Specifically, it restricts viewing by the receiving party to
one in-house counsel who is actively involved in the case
with no business role or responsibilities. In comparison,
Defendant Keating's version only allows for the
designation of “Confidential Information, ” but
includes a footnote permitting the parties to stipulate or
move for the establishment of an additional category of
protection “if the confidential documents contain
highly sensitive trade secrets or other highly sensitive
competitive or confidential information and disclosure to
another party would result in demonstrable harm to the
disclosing party.”[1] The Evergreen Defendants did not submit
a proposed protective order, but request that if the Court
enters Plaintiff's proposed protective order, it be
amended to allow one or two employees with technical
expertise to view “Highly Confidential Information,
” and to allow Defendant Keating to view documents he
has been accused of misappropriating.
The
Court finds that Plaintiff has shown good cause for its
proposed two-tier protective order that places additional
restrictions on who may view designated “Highly
Confidential Information.” Plaintiff is alleging one of
its former employees, Defendant Keating, misappropriated its
confidential and trade secret information and diverted
business from one of its largest customers when Keating went
to work for Plaintiff's competitor, Evergreen. Because
Plaintiff and Defendant Evergreen are business competitors,
discovery in this case will likely include confidential
sensitive trade secrets and other customer information that
could affect the competitive positions of Plaintiff and
Evergreen.[2] In determining whether a party has shown
good cause for entry of a two-tier protective order, the
court should consider whether the more restrictive tier
protects one party against business harm that would result
from disclosure of sensitive documents to a
competitor.[3] A two-tier protective order is usually
reserved for “more sensitive information, such as trade
secret information, future product plans, competitive
pricing, customer lists, or competitive business financial
information.”[4] Given the competitor relationship between
Plaintiff and Defendant Evergreen and the allegations of
misappropriation, Plaintiff's proposed protective order
providing additional disclosure restrictions and limitations
on information designated as “Highly Confidential
Information” is therefore warranted in this case.

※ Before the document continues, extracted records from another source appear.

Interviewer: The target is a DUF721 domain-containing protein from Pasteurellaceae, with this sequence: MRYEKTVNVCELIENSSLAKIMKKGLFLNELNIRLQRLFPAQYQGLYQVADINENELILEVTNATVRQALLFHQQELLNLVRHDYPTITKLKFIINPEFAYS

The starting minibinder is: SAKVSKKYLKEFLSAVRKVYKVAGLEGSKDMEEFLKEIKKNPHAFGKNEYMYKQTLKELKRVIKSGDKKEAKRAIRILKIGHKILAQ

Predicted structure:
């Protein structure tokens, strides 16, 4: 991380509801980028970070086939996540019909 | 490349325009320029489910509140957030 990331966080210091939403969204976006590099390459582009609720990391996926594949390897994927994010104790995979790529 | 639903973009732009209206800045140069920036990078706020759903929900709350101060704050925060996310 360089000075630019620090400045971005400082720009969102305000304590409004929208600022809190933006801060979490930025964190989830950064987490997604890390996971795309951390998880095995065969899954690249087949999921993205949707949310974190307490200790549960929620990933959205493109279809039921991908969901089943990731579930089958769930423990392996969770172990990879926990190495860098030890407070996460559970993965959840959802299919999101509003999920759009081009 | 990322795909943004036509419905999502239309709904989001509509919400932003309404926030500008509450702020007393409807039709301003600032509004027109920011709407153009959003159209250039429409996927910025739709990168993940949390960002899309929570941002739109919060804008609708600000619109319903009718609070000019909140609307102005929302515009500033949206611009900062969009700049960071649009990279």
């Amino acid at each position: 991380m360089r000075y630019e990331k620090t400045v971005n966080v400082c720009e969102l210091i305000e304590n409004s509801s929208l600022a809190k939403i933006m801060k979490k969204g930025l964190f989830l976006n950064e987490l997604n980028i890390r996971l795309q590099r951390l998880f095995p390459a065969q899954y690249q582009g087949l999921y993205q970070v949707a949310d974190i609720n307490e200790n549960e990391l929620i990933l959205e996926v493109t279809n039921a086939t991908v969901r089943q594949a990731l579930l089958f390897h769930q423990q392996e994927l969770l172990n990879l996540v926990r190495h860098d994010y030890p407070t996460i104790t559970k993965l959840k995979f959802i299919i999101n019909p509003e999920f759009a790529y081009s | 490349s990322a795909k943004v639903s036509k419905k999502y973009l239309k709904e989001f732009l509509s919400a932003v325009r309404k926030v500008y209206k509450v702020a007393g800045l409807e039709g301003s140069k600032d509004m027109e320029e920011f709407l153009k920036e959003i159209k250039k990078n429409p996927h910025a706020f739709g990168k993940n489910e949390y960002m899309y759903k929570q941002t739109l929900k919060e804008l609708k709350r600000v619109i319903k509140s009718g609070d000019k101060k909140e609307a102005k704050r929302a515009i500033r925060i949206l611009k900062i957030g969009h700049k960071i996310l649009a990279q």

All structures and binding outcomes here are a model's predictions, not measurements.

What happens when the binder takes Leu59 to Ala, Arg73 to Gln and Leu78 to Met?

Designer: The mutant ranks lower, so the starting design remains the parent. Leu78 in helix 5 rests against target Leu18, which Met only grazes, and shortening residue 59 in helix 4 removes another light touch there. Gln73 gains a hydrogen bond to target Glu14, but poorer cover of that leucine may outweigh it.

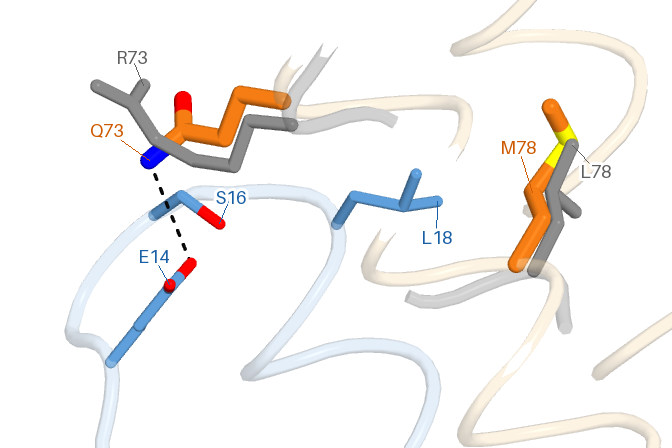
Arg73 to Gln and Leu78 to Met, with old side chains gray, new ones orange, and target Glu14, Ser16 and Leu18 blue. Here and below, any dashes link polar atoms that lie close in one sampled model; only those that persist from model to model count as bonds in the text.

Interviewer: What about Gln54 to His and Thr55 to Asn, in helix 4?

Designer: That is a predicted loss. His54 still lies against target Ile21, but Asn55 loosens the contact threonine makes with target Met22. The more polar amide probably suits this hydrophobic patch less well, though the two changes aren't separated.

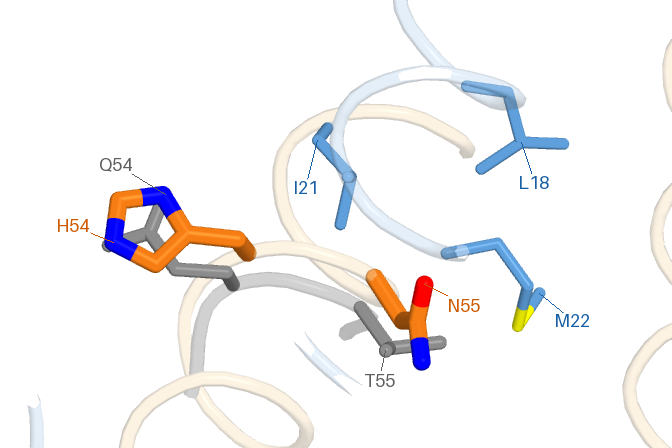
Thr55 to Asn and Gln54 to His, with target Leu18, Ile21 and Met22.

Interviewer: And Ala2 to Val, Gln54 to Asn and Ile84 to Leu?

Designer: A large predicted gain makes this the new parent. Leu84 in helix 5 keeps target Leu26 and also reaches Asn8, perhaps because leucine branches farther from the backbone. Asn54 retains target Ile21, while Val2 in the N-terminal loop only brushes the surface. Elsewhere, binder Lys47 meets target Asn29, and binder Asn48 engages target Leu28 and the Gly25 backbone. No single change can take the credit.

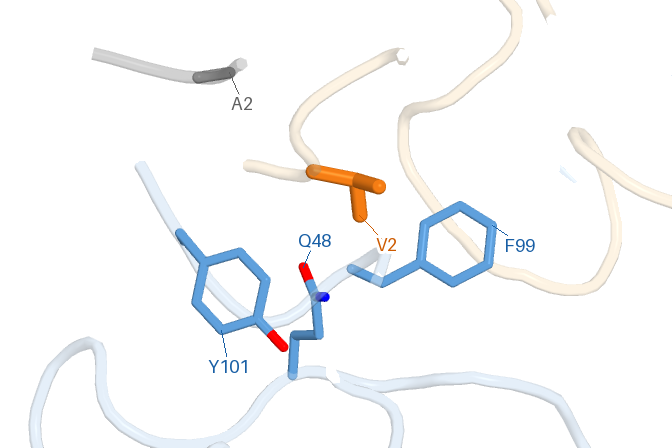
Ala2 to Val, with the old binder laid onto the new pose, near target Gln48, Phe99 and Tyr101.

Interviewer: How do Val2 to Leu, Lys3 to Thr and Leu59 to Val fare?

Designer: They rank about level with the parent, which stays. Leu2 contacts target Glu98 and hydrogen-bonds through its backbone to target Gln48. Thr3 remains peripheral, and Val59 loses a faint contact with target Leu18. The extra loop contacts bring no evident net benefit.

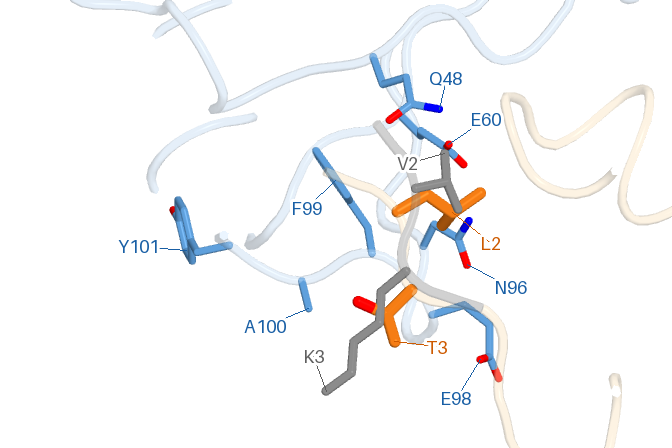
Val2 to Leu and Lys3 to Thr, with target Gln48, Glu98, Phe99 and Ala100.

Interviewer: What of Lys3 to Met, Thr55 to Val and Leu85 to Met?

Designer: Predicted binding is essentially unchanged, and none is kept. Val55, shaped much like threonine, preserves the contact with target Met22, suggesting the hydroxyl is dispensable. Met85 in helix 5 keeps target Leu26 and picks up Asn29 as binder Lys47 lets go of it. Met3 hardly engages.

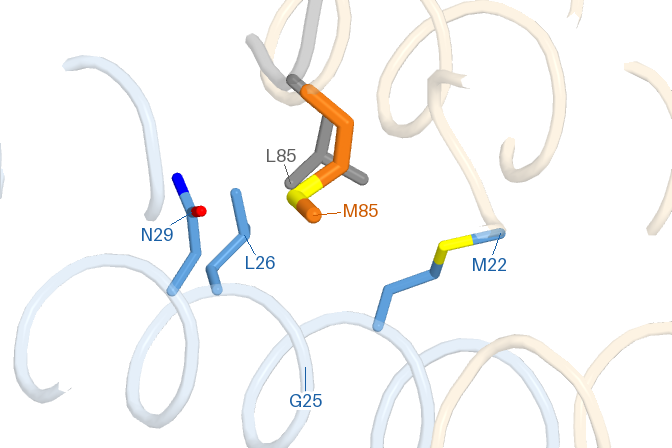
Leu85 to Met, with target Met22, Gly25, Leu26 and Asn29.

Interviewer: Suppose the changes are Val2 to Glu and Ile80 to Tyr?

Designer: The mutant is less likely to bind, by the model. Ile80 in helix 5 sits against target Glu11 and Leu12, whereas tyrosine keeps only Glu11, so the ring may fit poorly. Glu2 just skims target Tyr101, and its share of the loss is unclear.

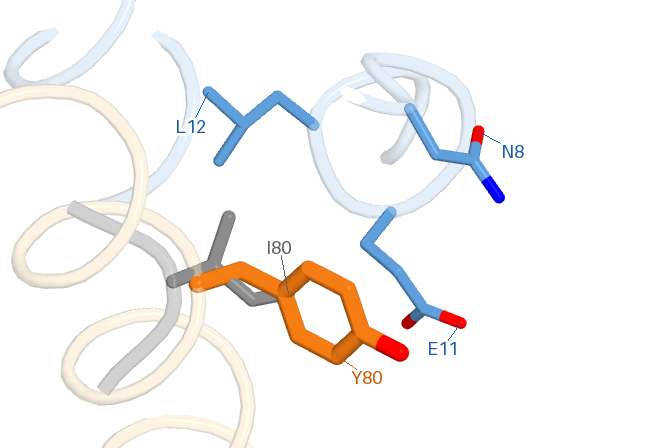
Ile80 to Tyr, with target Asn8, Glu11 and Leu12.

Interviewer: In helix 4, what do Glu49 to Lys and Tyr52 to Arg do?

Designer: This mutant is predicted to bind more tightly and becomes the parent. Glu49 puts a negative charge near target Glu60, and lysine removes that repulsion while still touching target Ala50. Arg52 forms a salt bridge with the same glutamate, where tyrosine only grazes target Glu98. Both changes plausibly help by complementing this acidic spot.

However, it is important that any such protective order
expressly identify what information a party can designate as
“Highly Confidential Information.”
The
version of the protective order proposed by Plaintiff fails
to adequately identify what information a party may designate
as “Highly Confidential Information.” Section 2
of Plaintiff's proposed protective order generally
requires the parties to limit their designation of both
“Confidential Information” and “Highly
Confidential Information” to the following same four
categories of information:
A. Information that the producing party contends in good
faith contains trade secrets or commercial information not
publicly known, which trade secrets or commercial information
is of technical or commercial advantage to its possessor, in
accordance with FED. R. CIV. P. 26(c)(7), or other
information required by law or agreement to be kept
confidential.
B. Personal financial information or personal identifying
information.
C. Information designated in good faith as confidential
research and development, financial, technical, marketing,
and any other sensitive or trade secret information.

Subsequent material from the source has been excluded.